Exclude all pictures from your copy of the data below, which should otherwise match exactly.

Records drawn from a dataset
-.-.-

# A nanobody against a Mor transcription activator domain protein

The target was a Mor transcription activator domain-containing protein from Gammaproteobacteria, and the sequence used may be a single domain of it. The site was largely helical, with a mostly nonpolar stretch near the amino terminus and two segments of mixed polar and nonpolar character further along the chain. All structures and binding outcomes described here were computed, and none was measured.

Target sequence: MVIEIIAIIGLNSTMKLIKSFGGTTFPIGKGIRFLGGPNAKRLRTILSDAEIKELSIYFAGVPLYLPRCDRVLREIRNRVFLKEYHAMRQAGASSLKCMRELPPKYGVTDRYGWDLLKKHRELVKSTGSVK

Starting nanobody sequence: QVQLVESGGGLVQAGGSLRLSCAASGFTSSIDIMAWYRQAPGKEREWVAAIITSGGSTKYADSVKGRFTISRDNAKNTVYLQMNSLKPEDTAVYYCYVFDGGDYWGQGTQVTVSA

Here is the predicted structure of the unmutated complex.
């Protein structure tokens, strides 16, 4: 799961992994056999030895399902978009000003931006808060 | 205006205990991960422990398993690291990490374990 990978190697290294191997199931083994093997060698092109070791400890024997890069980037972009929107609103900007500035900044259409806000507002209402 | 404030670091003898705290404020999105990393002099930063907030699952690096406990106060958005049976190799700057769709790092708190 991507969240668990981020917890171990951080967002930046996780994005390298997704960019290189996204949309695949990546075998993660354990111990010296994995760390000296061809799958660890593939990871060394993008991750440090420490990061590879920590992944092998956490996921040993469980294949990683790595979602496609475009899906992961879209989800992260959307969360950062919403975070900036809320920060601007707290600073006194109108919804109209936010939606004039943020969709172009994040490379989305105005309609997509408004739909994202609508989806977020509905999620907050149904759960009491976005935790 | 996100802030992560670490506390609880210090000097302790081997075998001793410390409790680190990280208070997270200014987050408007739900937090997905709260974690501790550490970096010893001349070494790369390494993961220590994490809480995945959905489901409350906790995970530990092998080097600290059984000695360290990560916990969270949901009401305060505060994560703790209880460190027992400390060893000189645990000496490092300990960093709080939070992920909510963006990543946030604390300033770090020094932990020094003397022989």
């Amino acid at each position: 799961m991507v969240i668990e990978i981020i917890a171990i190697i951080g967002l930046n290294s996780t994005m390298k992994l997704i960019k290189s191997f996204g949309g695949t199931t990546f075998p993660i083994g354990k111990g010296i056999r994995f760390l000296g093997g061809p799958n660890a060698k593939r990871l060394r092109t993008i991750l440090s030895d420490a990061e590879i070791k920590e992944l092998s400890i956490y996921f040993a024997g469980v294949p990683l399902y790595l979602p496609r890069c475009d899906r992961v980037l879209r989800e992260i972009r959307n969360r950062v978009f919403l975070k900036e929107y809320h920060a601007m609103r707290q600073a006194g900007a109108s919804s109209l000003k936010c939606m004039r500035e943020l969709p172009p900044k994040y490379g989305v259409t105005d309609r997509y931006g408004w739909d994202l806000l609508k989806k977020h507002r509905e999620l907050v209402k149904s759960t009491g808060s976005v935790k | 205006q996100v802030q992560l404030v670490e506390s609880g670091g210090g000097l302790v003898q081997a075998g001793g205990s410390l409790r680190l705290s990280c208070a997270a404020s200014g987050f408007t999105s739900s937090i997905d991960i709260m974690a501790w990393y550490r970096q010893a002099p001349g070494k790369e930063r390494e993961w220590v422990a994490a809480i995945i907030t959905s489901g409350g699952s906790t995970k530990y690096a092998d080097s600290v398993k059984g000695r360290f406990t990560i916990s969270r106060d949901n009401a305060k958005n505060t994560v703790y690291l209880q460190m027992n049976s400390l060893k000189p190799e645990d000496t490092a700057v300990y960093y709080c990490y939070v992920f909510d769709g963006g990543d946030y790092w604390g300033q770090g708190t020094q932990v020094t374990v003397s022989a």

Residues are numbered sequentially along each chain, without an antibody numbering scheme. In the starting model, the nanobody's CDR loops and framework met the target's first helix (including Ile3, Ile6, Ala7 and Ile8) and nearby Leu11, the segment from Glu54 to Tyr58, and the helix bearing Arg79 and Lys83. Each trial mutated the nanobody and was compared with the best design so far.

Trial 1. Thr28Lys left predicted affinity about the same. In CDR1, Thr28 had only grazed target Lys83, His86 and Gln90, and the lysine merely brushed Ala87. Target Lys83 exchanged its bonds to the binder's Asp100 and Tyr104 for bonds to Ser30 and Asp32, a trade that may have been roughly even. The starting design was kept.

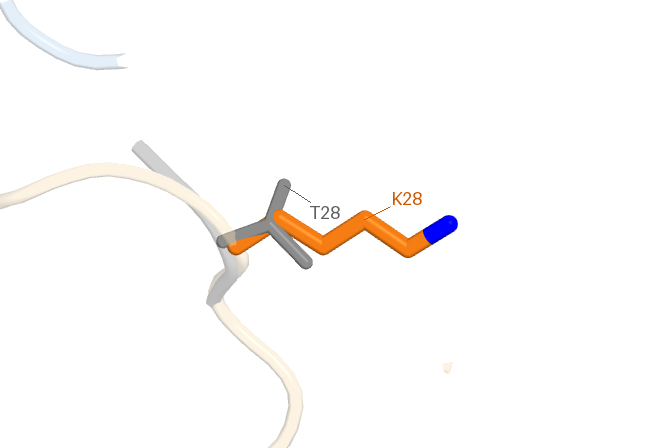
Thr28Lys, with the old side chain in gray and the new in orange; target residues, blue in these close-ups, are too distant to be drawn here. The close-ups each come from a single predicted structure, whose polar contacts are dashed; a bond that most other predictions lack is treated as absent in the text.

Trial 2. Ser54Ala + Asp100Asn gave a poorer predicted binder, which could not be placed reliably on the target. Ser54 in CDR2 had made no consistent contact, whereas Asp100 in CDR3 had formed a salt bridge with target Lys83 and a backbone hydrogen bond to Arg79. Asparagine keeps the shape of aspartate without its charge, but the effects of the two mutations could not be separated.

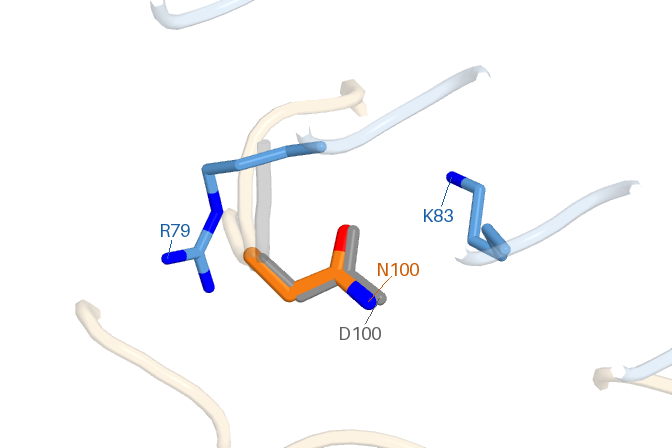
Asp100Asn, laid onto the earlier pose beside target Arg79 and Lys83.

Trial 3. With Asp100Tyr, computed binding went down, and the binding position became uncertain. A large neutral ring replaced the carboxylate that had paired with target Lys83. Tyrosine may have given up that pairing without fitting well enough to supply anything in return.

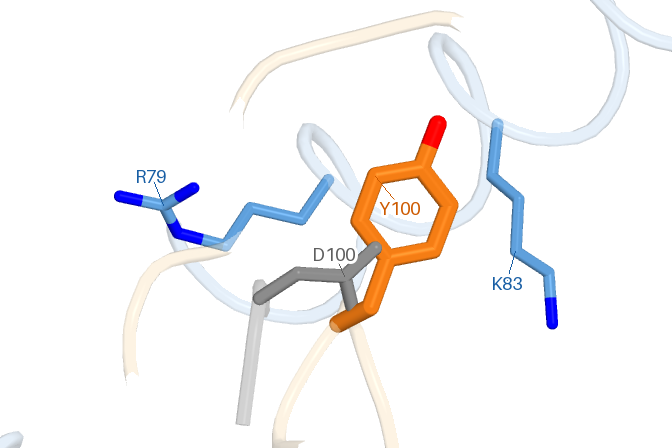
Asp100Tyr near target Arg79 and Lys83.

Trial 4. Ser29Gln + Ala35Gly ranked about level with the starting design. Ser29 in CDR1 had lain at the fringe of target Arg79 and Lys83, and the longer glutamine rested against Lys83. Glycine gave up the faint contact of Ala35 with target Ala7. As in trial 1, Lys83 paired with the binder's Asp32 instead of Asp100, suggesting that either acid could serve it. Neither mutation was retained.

-.-.-

> SOLUTION TO THIS PROBLEM:
# A nanobody against a Mor transcription activator domain protein

The target was a Mor transcription activator domain-containing protein from Gammaproteobacteria, and the sequence used may be a single domain of it. The site was largely helical, with a mostly nonpolar stretch near the amino terminus and two segments of mixed polar and nonpolar character further along the chain. All structures and binding outcomes described here were computed, and none was measured.

Target sequence: MVIEIIAIIGLNSTMKLIKSFGGTTFPIGKGIRFLGGPNAKRLRTILSDAEIKELSIYFAGVPLYLPRCDRVLREIRNRVFLKEYHAMRQAGASSLKCMRELPPKYGVTDRYGWDLLKKHRELVKSTGSVK

Starting nanobody sequence: QVQLVESGGGLVQAGGSLRLSCAASGFTSSIDIMAWYRQAPGKEREWVAAIITSGGSTKYADSVKGRFTISRDNAKNTVYLQMNSLKPEDTAVYYCYVFDGGDYWGQGTQVTVSA

Here is the predicted structure of the unmutated complex.
């Protein structure tokens, strides 16, 4: 799961992994056999030895399902978009000003931006808060 | 205006205990991960422990398993690291990490374990 990978190697290294191997199931083994093997060698092109070791400890024997890069980037972009929107609103900007500035900044259409806000507002209402 | 404030670091003898705290404020999105990393002099930063907030699952690096406990106060958005049976190799700057769709790092708190 991507969240668990981020917890171990951080967002930046996780994005390298997704960019290189996204949309695949990546075998993660354990111990010296994995760390000296061809799958660890593939990871060394993008991750440090420490990061590879920590992944092998956490996921040993469980294949990683790595979602496609475009899906992961879209989800992260959307969360950062919403975070900036809320920060601007707290600073006194109108919804109209936010939606004039943020969709172009994040490379989305105005309609997509408004739909994202609508989806977020509905999620907050149904759960009491976005935790 | 996100802030992560670490506390609880210090000097302790081997075998001793410390409790680190990280208070997270200014987050408007739900937090997905709260974690501790550490970096010893001349070494790369390494993961220590994490809480995945959905489901409350906790995970530990092998080097600290059984000695360290990560916990969270949901009401305060505060994560703790209880460190027992400390060893000189645990000496490092300990960093709080939070992920909510963006990543946030604390300033770090020094932990020094003397022989």
């Amino acid at each position: 799961m991507v969240i668990e990978i981020i917890a171990i190697i951080g967002l930046n290294s996780t994005m390298k992994l997704i960019k290189s191997f996204g949309g695949t199931t990546f075998p993660i083994g354990k111990g010296i056999r994995f760390l000296g093997g061809p799958n660890a060698k593939r990871l060394r092109t993008i991750l440090s030895d420490a990061e590879i070791k920590e992944l092998s400890i956490y996921f040993a024997g469980v294949p990683l399902y790595l979602p496609r890069c475009d899906r992961v980037l879209r989800e992260i972009r959307n969360r950062v978009f919403l975070k900036e929107y809320h920060a601007m609103r707290q600073a006194g900007a109108s919804s109209l000003k936010c939606m004039r500035e943020l969709p172009p900044k994040y490379g989305v259409t105005d309609r997509y931006g408004w739909d994202l806000l609508k989806k977020h507002r509905e999620l907050v209402k149904s759960t009491g808060s976005v935790k | 205006q996100v802030q992560l404030v670490e506390s609880g670091g210090g000097l302790v003898q081997a075998g001793g205990s410390l409790r680190l705290s990280c208070a997270a404020s200014g987050f408007t999105s739900s937090i997905d991960i709260m974690a501790w990393y550490r970096q010893a002099p001349g070494k790369e930063r390494e993961w220590v422990a994490a809480i995945i907030t959905s489901g409350g699952s906790t995970k530990y690096a092998d080097s600290v398993k059984g000695r360290f406990t990560i916990s969270r106060d949901n009401a305060k958005n505060t994560v703790y690291l209880q460190m027992n049976s400390l060893k000189p190799e645990d000496t490092a700057v300990y960093y709080c990490y939070v992920f909510d769709g963006g990543d946030y790092w604390g300033q770090g708190t020094q932990v020094t374990v003397s022989a």

Residues are numbered sequentially along each chain, without an antibody numbering scheme. In the starting model, the nanobody's CDR loops and framework met the target's first helix (including Ile3, Ile6, Ala7 and Ile8) and nearby Leu11, the segment from Glu54 to Tyr58, and the helix bearing Arg79 and Lys83. Each trial mutated the nanobody and was compared with the best design so far.

Trial 1. Thr28Lys left predicted affinity about the same. In CDR1, Thr28 had only grazed target Lys83, His86 and Gln90, and the lysine merely brushed Ala87. Target Lys83 exchanged its bonds to the binder's Asp100 and Tyr104 for bonds to Ser30 and Asp32, a trade that may have been roughly even. The starting design was kept.

Thr28Lys, with the old side chain in gray and the new in orange; target residues, blue in these close-ups, are too distant to be drawn here. The close-ups each come from a single predicted structure, whose polar contacts are dashed; a bond that most other predictions lack is treated as absent in the text.

Trial 2. Ser54Ala + Asp100Asn gave a poorer predicted binder, which could not be placed reliably on the target. Ser54 in CDR2 had made no consistent contact, whereas Asp100 in CDR3 had formed a salt bridge with target Lys83 and a backbone hydrogen bond to Arg79. Asparagine keeps the shape of aspartate without its charge, but the effects of the two mutations could not be separated.

Asp100Asn, laid onto the earlier pose beside target Arg79 and Lys83.

Trial 3. With Asp100Tyr, computed binding went down, and the binding position became uncertain. A large neutral ring replaced the carboxylate that had paired with target Lys83. Tyrosine may have given up that pairing without fitting well enough to supply anything in return.

Asp100Tyr near target Arg79 and Lys83.

Trial 4. Ser29Gln + Ala35Gly ranked about level with the starting design. Ser29 in CDR1 had lain at the fringe of target Arg79 and Lys83, and the longer glutamine rested against Lys83. Glycine gave up the faint contact of Ala35 with target Ala7. As in trial 1, Lys83 paired with the binder's Asp32 instead of Asp100, suggesting that either acid could serve it. Neither mutation was retained.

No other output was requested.